Stored entries:
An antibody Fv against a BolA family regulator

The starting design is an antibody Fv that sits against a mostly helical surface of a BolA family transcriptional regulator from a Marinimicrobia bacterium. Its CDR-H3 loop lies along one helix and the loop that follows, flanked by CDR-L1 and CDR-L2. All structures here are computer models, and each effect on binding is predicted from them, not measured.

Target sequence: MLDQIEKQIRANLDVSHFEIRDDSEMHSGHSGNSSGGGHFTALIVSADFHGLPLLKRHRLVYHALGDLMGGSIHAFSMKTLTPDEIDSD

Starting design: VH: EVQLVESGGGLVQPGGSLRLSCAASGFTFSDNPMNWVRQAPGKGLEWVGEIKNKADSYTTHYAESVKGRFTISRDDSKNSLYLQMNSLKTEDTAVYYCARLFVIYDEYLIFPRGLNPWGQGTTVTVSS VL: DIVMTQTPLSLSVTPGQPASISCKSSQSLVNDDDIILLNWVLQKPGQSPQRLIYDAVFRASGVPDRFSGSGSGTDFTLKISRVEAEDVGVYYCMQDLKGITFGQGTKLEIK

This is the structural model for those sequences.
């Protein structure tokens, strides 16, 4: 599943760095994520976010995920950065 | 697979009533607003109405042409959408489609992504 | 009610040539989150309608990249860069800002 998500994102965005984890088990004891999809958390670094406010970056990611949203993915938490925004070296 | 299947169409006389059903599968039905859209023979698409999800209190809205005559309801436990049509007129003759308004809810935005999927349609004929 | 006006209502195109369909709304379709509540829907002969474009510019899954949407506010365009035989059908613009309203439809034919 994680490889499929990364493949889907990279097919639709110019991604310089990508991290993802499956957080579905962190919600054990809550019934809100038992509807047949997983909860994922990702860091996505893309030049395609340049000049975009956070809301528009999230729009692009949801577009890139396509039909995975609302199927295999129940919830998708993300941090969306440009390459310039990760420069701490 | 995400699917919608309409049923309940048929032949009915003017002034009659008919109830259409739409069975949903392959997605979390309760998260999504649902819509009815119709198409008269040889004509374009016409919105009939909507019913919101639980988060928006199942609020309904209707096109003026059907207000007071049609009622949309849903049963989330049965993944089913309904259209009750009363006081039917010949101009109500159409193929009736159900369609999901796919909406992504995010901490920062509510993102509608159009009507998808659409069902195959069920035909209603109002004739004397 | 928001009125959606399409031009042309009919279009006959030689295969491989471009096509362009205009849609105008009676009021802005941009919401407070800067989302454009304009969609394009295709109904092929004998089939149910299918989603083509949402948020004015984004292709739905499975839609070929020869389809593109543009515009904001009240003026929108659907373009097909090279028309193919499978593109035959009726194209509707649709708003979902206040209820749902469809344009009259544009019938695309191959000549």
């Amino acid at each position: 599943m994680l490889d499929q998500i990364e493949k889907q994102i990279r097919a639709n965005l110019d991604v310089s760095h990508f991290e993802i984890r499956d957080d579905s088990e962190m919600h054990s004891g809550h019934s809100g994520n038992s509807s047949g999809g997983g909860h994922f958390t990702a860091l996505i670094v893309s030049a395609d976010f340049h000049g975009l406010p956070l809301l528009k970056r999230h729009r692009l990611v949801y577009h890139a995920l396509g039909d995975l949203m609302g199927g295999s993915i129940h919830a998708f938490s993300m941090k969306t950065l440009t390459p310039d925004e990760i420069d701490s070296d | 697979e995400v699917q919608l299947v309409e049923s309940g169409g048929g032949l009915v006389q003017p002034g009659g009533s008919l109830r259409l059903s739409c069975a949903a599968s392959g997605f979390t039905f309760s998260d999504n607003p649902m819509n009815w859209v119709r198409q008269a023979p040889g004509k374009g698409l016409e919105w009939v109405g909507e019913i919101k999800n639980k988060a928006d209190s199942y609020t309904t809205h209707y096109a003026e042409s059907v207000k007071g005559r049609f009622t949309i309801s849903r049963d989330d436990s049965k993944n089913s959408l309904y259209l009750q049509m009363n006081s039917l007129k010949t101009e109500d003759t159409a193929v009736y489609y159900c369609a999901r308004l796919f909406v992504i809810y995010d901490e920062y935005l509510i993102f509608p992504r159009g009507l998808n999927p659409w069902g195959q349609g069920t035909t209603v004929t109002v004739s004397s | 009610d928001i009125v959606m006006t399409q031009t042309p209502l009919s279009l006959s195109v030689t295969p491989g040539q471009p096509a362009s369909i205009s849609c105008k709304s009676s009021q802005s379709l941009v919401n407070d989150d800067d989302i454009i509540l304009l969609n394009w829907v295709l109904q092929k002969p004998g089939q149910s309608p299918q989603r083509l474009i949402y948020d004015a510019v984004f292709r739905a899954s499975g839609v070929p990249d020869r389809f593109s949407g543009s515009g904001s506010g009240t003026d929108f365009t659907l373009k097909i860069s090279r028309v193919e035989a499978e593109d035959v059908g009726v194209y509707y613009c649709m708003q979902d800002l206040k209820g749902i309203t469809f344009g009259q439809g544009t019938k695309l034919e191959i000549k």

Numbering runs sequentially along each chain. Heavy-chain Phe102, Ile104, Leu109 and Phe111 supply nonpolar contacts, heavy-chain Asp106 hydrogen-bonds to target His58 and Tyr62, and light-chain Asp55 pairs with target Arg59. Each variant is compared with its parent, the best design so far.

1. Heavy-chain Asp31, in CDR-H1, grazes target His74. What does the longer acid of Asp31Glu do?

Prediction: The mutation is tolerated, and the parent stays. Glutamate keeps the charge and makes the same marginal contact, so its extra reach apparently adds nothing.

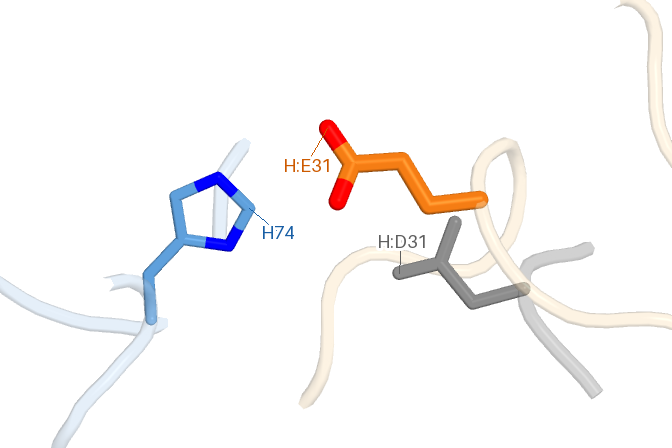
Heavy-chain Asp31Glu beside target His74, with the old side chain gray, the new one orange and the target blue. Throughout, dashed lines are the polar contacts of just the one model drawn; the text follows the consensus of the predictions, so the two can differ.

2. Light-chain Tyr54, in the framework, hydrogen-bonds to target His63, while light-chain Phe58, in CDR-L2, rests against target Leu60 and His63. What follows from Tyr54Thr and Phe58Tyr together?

**Exercise description:** Show the lines above that include "What".

**Exercise answer:**
1. Heavy-chain Asp31, in CDR-H1, grazes target His74. What does the longer acid of Asp31Glu do?
2. Light-chain Tyr54, in the framework, hydrogen-bonds to target His63, while light-chain Phe58, in CDR-L2, rests against target Leu60 and His63. What follows from Tyr54Thr and Phe58Tyr together?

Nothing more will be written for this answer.